◆ What you need to do
Although the entries contain pictures, copy only their text, exactly as written.

Records from a data source:
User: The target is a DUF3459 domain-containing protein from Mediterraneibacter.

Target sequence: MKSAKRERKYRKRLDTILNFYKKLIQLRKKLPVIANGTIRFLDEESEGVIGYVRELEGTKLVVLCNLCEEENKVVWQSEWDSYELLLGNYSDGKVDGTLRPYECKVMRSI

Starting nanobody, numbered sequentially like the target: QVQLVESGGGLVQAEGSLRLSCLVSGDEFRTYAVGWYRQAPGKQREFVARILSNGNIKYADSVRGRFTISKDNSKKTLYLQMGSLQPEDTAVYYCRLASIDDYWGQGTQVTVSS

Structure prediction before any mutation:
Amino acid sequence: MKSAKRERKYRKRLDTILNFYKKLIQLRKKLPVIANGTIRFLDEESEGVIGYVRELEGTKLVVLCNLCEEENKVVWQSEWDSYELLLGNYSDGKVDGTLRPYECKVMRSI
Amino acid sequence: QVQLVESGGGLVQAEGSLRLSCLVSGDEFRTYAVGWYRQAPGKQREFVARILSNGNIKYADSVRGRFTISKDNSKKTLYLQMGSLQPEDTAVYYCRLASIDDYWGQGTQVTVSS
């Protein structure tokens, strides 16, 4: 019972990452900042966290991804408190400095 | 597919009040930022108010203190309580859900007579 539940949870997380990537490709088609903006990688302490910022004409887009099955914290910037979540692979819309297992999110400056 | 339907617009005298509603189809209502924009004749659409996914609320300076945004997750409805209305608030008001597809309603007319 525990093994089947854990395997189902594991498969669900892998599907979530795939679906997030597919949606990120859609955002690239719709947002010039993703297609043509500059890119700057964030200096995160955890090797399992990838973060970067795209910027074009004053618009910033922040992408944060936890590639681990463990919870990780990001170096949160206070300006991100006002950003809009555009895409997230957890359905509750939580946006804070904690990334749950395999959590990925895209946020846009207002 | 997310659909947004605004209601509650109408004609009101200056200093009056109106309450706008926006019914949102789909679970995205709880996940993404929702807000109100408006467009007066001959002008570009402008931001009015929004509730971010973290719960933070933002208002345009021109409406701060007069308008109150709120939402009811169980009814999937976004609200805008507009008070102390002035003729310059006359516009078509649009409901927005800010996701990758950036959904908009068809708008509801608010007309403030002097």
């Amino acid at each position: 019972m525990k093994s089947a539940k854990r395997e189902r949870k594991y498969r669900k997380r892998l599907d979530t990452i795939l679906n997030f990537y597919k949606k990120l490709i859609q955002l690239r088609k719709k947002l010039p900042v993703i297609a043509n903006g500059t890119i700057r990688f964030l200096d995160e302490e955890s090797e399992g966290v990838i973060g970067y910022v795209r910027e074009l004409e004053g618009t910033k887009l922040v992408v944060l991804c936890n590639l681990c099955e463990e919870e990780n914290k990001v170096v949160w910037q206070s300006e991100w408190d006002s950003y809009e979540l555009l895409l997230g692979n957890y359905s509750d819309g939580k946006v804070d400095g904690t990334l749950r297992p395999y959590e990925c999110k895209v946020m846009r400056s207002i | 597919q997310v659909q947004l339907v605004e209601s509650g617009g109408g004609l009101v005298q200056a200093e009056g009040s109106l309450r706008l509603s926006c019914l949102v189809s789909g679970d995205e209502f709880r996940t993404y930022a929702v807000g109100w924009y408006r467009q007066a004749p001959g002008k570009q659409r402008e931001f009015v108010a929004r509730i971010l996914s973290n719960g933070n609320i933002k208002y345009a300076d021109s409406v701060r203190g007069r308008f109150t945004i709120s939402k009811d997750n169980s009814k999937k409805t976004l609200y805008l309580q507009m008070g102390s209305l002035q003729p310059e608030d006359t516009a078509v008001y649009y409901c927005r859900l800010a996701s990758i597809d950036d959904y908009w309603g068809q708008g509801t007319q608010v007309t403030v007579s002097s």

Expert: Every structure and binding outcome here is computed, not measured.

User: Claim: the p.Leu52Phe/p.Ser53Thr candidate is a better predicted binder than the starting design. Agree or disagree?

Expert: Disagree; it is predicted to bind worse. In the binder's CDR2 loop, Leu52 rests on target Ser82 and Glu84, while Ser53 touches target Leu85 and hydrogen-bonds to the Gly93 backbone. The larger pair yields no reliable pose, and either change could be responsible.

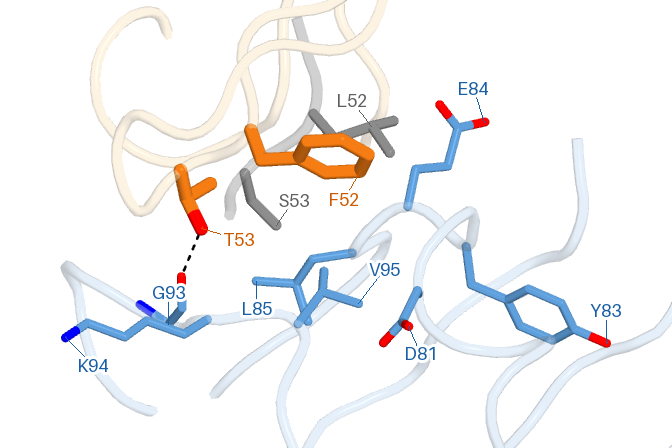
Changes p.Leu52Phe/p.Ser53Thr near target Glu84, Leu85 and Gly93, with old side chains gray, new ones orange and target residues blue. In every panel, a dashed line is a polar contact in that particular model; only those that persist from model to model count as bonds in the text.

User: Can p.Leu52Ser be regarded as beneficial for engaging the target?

◆ Answer for the task
User: The target is a DUF3459 domain-containing protein from Mediterraneibacter.

Target sequence: MKSAKRERKYRKRLDTILNFYKKLIQLRKKLPVIANGTIRFLDEESEGVIGYVRELEGTKLVVLCNLCEEENKVVWQSEWDSYELLLGNYSDGKVDGTLRPYECKVMRSI

Starting nanobody, numbered sequentially like the target: QVQLVESGGGLVQAEGSLRLSCLVSGDEFRTYAVGWYRQAPGKQREFVARILSNGNIKYADSVRGRFTISKDNSKKTLYLQMGSLQPEDTAVYYCRLASIDDYWGQGTQVTVSS

Structure prediction before any mutation:
Amino acid sequence: MKSAKRERKYRKRLDTILNFYKKLIQLRKKLPVIANGTIRFLDEESEGVIGYVRELEGTKLVVLCNLCEEENKVVWQSEWDSYELLLGNYSDGKVDGTLRPYECKVMRSI
Amino acid sequence: QVQLVESGGGLVQAEGSLRLSCLVSGDEFRTYAVGWYRQAPGKQREFVARILSNGNIKYADSVRGRFTISKDNSKKTLYLQMGSLQPEDTAVYYCRLASIDDYWGQGTQVTVSS
């Protein structure tokens, strides 16, 4: 019972990452900042966290991804408190400095 | 597919009040930022108010203190309580859900007579 539940949870997380990537490709088609903006990688302490910022004409887009099955914290910037979540692979819309297992999110400056 | 339907617009005298509603189809209502924009004749659409996914609320300076945004997750409805209305608030008001597809309603007319 525990093994089947854990395997189902594991498969669900892998599907979530795939679906997030597919949606990120859609955002690239719709947002010039993703297609043509500059890119700057964030200096995160955890090797399992990838973060970067795209910027074009004053618009910033922040992408944060936890590639681990463990919870990780990001170096949160206070300006991100006002950003809009555009895409997230957890359905509750939580946006804070904690990334749950395999959590990925895209946020846009207002 | 997310659909947004605004209601509650109408004609009101200056200093009056109106309450706008926006019914949102789909679970995205709880996940993404929702807000109100408006467009007066001959002008570009402008931001009015929004509730971010973290719960933070933002208002345009021109409406701060007069308008109150709120939402009811169980009814999937976004609200805008507009008070102390002035003729310059006359516009078509649009409901927005800010996701990758950036959904908009068809708008509801608010007309403030002097």
């Amino acid at each position: 019972m525990k093994s089947a539940k854990r395997e189902r949870k594991y498969r669900k997380r892998l599907d979530t990452i795939l679906n997030f990537y597919k949606k990120l490709i859609q955002l690239r088609k719709k947002l010039p900042v993703i297609a043509n903006g500059t890119i700057r990688f964030l200096d995160e302490e955890s090797e399992g966290v990838i973060g970067y910022v795209r910027e074009l004409e004053g618009t910033k887009l922040v992408v944060l991804c936890n590639l681990c099955e463990e919870e990780n914290k990001v170096v949160w910037q206070s300006e991100w408190d006002s950003y809009e979540l555009l895409l997230g692979n957890y359905s509750d819309g939580k946006v804070d400095g904690t990334l749950r297992p395999y959590e990925c999110k895209v946020m846009r400056s207002i | 597919q997310v659909q947004l339907v605004e209601s509650g617009g109408g004609l009101v005298q200056a200093e009056g009040s109106l309450r706008l509603s926006c019914l949102v189809s789909g679970d995205e209502f709880r996940t993404y930022a929702v807000g109100w924009y408006r467009q007066a004749p001959g002008k570009q659409r402008e931001f009015v108010a929004r509730i971010l996914s973290n719960g933070n609320i933002k208002y345009a300076d021109s409406v701060r203190g007069r308008f109150t945004i709120s939402k009811d997750n169980s009814k999937k409805t976004l609200y805008l309580q507009m008070g102390s209305l002035q003729p310059e608030d006359t516009a078509v008001y649009y409901c927005r859900l800010a996701s990758i597809d950036d959904y908009w309603g068809q708008g509801t007319q608010v007309t403030v007579s002097s």

Expert: Every structure and binding outcome here is computed, not measured.

User: Claim: the p.Leu52Phe/p.Ser53Thr candidate is a better predicted binder than the starting design. Agree or disagree?

Expert: Disagree; it is predicted to bind worse. In the binder's CDR2 loop, Leu52 rests on target Ser82 and Glu84, while Ser53 touches target Leu85 and hydrogen-bonds to the Gly93 backbone. The larger pair yields no reliable pose, and either change could be responsible.

Changes p.Leu52Phe/p.Ser53Thr near target Glu84, Leu85 and Gly93, with old side chains gray, new ones orange and target residues blue. In every panel, a dashed line is a polar contact in that particular model; only those that persist from model to model count as bonds in the text.

User: Can p.Leu52Ser be regarded as beneficial for engaging the target?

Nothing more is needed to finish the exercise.